Se appare sempre più solida l'ipotesi che F. fosse architetto in senso pieno, rimane invece aperta e difficile
da risolvere la questione della parte che l'Alberti può aver avuto in alcune sue scelte progettuali.
Nel corpus delle architetture attribuitegli, infatti, gli aspetti innovativi più importanti sono di ispirazione
albertiana. Se è possibile, visti i suoi rapporti con Pio II, che l'Alberti abbia suggerito al papa il nome di F. per
la loggia delle Benedizioni in Vaticano e ne abbia ispirato direttamente le scelte fondamentali, rimane meno
chiaro se dopo questa prima esperienza F. abbia proseguito autonomamente o abbia continuato come
minimo a consultare, come era d'uso, l'Alberti. L'intervento diretto dell'Alberti è comunque più che
probabile almeno in una parte del palazzo di S. Marco, la botte cassettonata di conglomerato del vestibolo,
realizzata intorno al 1467, pienamente rispondente al tipo di opera albertiana che, in un brano del De re
aedificatoria verosimilmente inserito dopo il 1452, Leon Battista dichiara di aver realizzato. Non è rimasta,
infatti, memoria di nessuna altra volta del genere realizzata durante la vita del trattatista.

Verso la fine della sua vita, nel luglio 1467, F. fu di nuovo arrestato, con l'accusa di aver ritardato i
pagamenti dovuti a maestranze e impiegati papali, ma dopo alcuni mesi fu rilasciato. Dovette essere
riconosciuto innocente, poiché conservò fino alla morte il suo stipendio di "provisionato" del papa (Zippel,
in Canensi, p. 149 n.) e il 10 maggio 1468 era ancora depositario della Camera capitolina.
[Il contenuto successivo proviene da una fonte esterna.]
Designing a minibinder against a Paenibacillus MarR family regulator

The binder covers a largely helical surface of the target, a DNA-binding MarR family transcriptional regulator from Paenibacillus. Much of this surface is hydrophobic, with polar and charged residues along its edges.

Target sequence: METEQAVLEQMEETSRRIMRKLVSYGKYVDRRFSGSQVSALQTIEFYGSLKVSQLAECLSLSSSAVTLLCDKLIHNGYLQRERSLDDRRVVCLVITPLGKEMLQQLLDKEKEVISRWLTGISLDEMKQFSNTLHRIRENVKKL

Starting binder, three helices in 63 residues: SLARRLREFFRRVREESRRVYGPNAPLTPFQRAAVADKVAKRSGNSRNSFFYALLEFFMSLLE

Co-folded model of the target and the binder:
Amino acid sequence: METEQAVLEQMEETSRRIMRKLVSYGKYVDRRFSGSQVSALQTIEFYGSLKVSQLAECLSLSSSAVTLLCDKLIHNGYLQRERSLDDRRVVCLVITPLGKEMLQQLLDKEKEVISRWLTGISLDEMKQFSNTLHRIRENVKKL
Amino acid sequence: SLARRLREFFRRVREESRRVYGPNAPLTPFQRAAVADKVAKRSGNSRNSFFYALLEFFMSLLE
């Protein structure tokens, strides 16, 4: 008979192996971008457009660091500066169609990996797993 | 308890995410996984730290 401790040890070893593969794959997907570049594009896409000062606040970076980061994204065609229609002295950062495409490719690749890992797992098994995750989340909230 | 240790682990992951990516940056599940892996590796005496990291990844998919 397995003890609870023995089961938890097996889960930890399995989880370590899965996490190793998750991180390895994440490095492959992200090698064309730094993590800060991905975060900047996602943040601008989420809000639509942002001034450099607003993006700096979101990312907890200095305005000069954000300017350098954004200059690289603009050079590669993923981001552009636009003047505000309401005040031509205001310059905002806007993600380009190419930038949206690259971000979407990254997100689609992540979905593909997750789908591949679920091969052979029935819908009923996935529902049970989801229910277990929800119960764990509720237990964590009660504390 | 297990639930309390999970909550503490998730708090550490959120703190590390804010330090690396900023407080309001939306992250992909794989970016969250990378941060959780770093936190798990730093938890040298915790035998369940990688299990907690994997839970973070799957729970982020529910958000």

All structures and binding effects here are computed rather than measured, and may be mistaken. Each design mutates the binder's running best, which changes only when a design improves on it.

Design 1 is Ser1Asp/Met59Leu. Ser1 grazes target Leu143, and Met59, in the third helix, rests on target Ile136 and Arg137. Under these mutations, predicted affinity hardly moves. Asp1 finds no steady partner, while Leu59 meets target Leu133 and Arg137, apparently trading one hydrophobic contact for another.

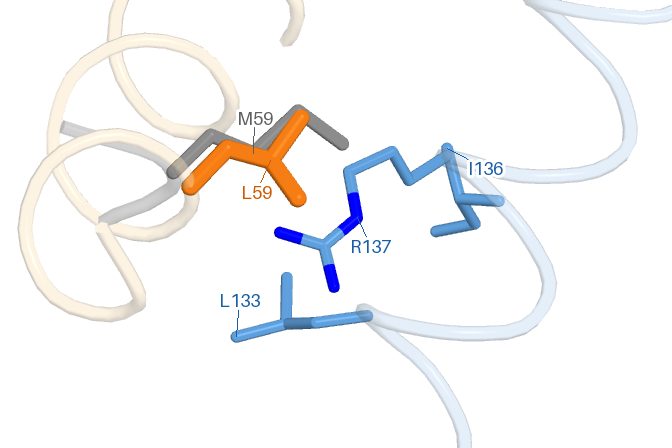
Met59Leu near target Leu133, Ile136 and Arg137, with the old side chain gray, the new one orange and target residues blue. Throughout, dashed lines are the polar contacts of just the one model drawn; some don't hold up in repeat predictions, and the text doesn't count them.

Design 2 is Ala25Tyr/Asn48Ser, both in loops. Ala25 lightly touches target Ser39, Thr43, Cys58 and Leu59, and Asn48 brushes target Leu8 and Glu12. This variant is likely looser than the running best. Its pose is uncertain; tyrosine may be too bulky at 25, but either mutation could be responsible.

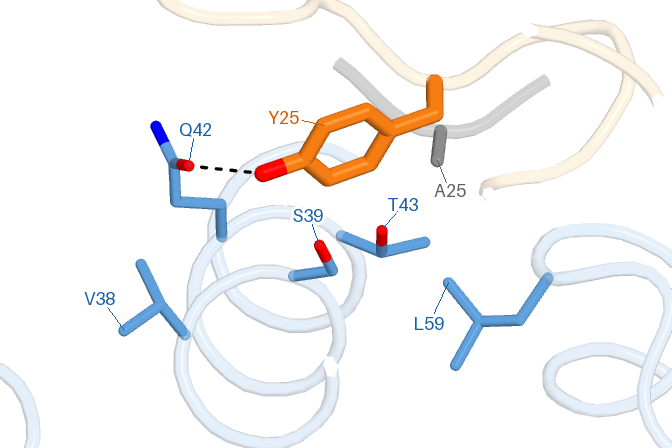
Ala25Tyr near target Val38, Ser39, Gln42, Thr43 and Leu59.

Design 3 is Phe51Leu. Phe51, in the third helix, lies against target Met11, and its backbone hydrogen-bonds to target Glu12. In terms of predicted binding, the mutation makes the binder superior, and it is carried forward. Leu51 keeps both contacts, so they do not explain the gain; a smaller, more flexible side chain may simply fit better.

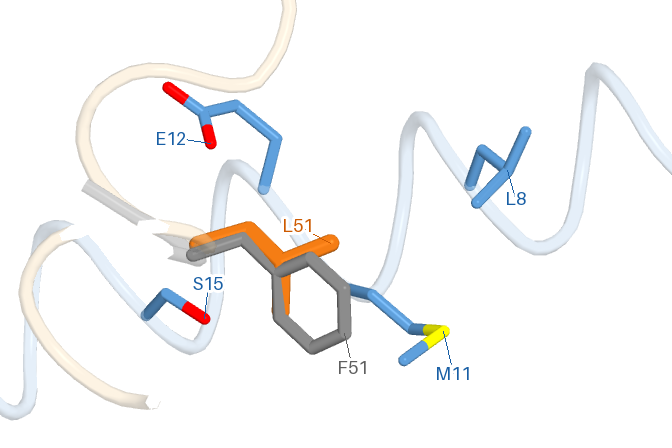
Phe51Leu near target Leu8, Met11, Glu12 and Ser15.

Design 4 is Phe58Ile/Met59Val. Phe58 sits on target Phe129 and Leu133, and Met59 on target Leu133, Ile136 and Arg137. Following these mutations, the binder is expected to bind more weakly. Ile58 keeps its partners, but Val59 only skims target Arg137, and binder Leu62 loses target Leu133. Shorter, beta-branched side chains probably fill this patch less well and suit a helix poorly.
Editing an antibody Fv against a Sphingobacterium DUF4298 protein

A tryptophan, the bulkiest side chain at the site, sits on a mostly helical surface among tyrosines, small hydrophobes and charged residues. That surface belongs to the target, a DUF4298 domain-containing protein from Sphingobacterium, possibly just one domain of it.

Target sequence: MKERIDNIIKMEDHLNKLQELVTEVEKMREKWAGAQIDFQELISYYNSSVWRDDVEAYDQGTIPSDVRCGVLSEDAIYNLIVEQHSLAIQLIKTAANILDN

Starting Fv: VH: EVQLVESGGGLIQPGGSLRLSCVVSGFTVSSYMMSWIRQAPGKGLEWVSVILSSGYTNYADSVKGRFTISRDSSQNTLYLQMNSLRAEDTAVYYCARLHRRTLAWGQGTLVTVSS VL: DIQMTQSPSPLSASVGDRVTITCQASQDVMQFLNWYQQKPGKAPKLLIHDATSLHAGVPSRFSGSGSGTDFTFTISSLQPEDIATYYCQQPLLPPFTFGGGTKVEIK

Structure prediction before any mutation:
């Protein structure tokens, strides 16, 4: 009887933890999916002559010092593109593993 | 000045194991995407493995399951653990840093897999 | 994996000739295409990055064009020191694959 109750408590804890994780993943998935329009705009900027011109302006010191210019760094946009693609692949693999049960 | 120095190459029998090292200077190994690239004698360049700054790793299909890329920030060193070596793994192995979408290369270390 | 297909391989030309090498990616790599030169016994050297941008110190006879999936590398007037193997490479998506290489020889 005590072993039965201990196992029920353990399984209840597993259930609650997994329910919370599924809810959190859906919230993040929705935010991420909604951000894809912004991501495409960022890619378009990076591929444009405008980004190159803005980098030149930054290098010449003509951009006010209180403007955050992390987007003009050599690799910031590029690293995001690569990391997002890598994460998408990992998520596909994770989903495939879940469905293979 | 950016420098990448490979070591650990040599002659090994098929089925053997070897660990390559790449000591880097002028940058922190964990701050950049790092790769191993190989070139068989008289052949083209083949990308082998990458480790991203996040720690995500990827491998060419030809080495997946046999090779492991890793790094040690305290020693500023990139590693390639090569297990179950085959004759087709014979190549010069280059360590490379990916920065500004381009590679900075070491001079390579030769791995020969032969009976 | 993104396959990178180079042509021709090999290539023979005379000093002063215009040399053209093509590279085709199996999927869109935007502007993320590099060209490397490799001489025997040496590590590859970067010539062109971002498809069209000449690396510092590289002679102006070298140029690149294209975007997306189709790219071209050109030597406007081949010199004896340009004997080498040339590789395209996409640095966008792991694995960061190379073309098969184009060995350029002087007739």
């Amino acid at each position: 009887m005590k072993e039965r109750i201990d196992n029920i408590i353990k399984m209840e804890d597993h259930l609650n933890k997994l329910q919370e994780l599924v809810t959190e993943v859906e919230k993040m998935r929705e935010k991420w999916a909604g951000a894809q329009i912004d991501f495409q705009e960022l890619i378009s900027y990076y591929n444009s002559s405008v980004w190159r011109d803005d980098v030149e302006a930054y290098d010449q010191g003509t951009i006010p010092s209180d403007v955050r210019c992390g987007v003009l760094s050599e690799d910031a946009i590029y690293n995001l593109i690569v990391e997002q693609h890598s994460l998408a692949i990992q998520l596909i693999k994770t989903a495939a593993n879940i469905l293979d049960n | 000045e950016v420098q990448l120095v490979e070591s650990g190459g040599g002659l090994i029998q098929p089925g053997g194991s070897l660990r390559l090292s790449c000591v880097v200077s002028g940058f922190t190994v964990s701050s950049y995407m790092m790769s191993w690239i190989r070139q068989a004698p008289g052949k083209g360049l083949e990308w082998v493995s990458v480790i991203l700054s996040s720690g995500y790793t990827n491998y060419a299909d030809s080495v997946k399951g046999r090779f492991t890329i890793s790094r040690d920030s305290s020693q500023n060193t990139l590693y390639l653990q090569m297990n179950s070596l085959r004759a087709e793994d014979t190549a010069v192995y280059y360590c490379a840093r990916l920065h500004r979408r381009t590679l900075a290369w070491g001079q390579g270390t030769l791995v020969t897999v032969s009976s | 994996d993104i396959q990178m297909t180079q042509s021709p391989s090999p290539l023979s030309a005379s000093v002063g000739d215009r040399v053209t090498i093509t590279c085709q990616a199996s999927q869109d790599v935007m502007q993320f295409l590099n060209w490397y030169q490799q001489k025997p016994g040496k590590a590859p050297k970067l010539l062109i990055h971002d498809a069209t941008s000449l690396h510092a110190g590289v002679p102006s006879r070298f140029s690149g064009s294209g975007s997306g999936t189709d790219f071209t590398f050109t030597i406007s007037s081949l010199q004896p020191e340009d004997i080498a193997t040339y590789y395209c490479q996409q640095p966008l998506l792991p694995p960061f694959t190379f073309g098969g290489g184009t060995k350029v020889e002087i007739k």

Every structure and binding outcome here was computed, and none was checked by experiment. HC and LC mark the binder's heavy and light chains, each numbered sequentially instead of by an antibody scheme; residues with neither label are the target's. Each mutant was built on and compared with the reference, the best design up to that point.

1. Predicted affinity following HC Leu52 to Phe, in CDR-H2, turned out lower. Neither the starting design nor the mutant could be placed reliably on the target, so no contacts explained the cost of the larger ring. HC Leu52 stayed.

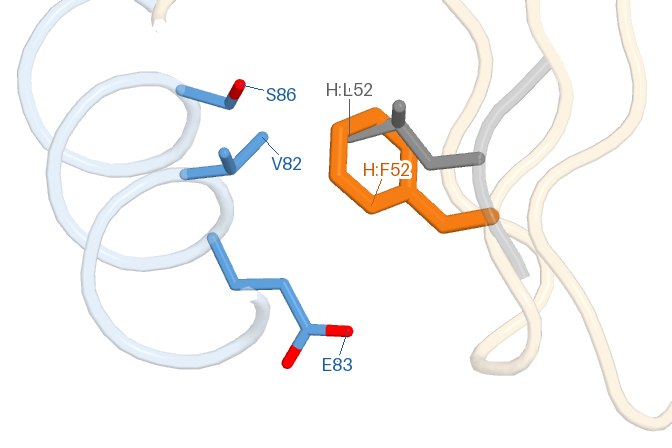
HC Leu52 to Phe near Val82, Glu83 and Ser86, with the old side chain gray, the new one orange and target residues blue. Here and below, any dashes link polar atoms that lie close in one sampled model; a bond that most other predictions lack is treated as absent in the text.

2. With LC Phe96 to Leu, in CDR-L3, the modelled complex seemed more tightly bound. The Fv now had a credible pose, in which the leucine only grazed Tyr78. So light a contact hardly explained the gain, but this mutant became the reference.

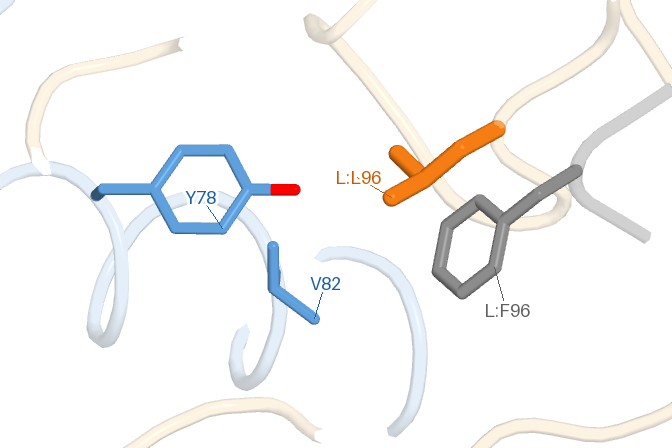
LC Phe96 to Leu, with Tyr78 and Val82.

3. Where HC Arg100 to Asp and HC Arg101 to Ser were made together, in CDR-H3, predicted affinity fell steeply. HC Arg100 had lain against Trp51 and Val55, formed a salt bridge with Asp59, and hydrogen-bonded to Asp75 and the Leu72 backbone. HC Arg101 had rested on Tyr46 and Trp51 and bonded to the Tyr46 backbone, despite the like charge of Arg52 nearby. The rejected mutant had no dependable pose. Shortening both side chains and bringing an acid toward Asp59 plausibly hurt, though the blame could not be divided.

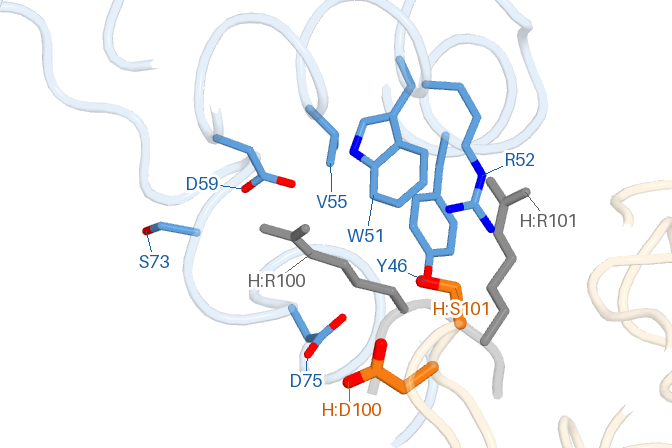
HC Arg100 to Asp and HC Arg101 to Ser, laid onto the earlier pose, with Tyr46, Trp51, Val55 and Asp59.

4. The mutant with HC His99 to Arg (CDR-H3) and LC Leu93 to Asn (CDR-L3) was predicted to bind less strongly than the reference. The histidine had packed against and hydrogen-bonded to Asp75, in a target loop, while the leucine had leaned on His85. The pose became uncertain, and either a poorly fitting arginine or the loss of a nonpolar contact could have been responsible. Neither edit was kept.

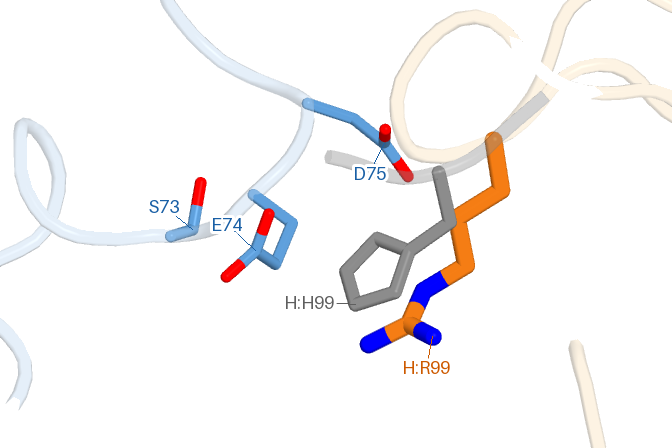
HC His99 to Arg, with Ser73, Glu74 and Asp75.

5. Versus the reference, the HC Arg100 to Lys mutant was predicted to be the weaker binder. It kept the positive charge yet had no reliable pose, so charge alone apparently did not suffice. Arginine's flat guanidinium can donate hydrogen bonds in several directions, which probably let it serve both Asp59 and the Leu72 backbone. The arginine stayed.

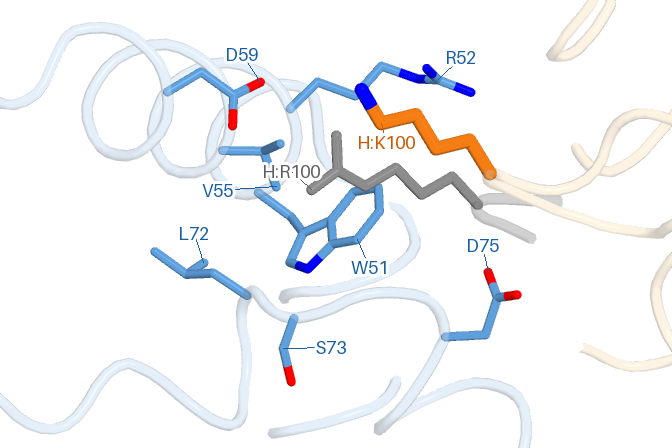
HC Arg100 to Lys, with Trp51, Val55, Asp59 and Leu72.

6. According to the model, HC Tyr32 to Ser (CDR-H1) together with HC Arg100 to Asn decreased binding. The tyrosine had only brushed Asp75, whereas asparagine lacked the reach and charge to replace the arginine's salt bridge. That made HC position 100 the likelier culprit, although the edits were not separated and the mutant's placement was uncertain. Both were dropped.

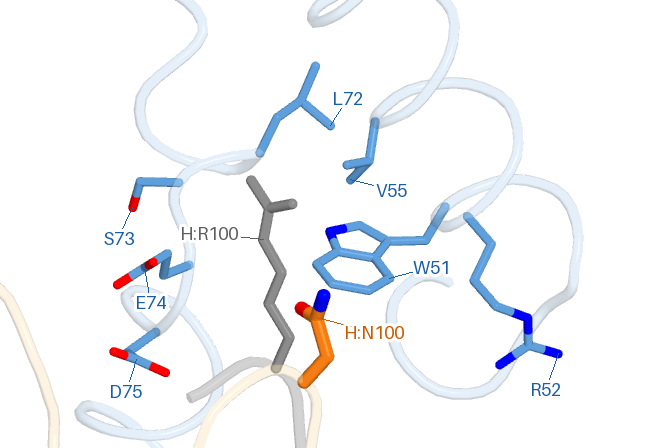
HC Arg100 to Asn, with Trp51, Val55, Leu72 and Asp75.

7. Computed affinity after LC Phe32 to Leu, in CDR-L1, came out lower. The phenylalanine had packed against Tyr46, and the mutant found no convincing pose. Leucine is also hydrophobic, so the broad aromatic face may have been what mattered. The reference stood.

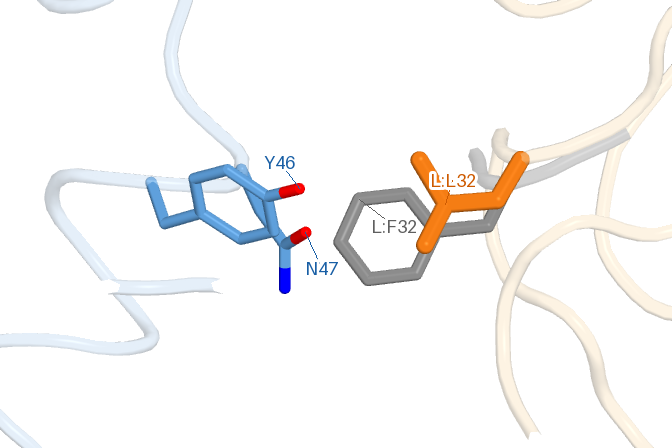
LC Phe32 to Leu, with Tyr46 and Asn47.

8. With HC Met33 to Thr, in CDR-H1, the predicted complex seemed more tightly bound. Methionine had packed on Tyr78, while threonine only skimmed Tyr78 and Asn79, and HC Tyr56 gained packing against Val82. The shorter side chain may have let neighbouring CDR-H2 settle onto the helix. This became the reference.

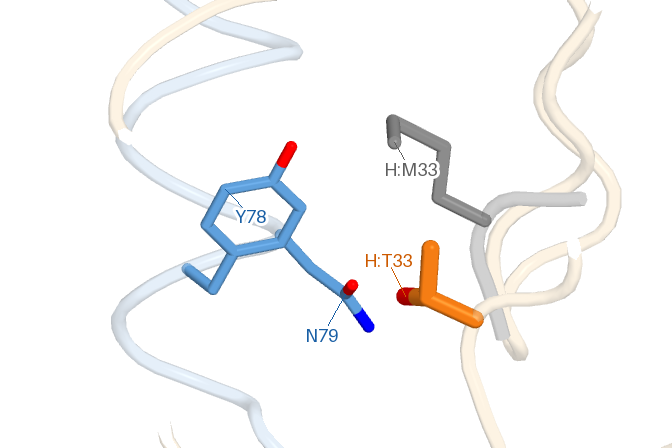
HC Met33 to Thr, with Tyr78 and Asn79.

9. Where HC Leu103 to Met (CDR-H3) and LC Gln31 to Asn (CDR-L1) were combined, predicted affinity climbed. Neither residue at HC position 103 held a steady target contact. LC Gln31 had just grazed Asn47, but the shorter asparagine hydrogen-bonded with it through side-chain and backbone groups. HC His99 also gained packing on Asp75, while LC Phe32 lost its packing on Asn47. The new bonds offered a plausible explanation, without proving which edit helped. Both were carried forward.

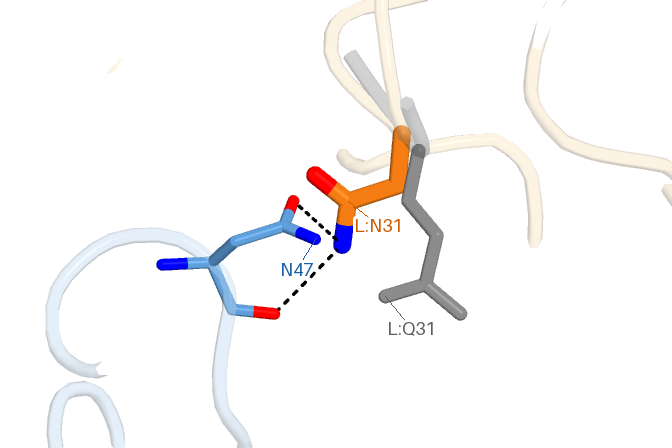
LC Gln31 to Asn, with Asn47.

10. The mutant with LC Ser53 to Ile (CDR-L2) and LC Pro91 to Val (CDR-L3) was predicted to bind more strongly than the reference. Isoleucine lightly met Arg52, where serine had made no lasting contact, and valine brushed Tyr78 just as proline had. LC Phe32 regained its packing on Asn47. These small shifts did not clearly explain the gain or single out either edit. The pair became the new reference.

Morì nel giugno
1468, lasciando all'ospedale del Ss. Salvatore ad Sancta Sanctorum 100 fiorini per la celebrazione di messe
e indicando il medico papale Jacopo Gottifredi come esecutore testamentario fu sepolto in S. Pietro.

L'inventario dei beni redatto subito dopo la morte mostra la posizione che F. aveva raggiunto: possedeva
una casa a due piani, con una saletta e uno studio, una stalla con due cavalcature, gioielli e un ricco
vestiario. Vi si rispecchiano la sua attività di contabile, con la presenza di registri e cedole, i suoi interessi e i
suoi studi. Sono elencati, infatti, un astrolabio, un paio di "bipassi" (per disegnare o prendere misure) e 17
codici di cui non si precisano i titoli (Spotti Tantillo, 1975, pp. 79, 80, 86; Frommel 1984, pp. 137 s.).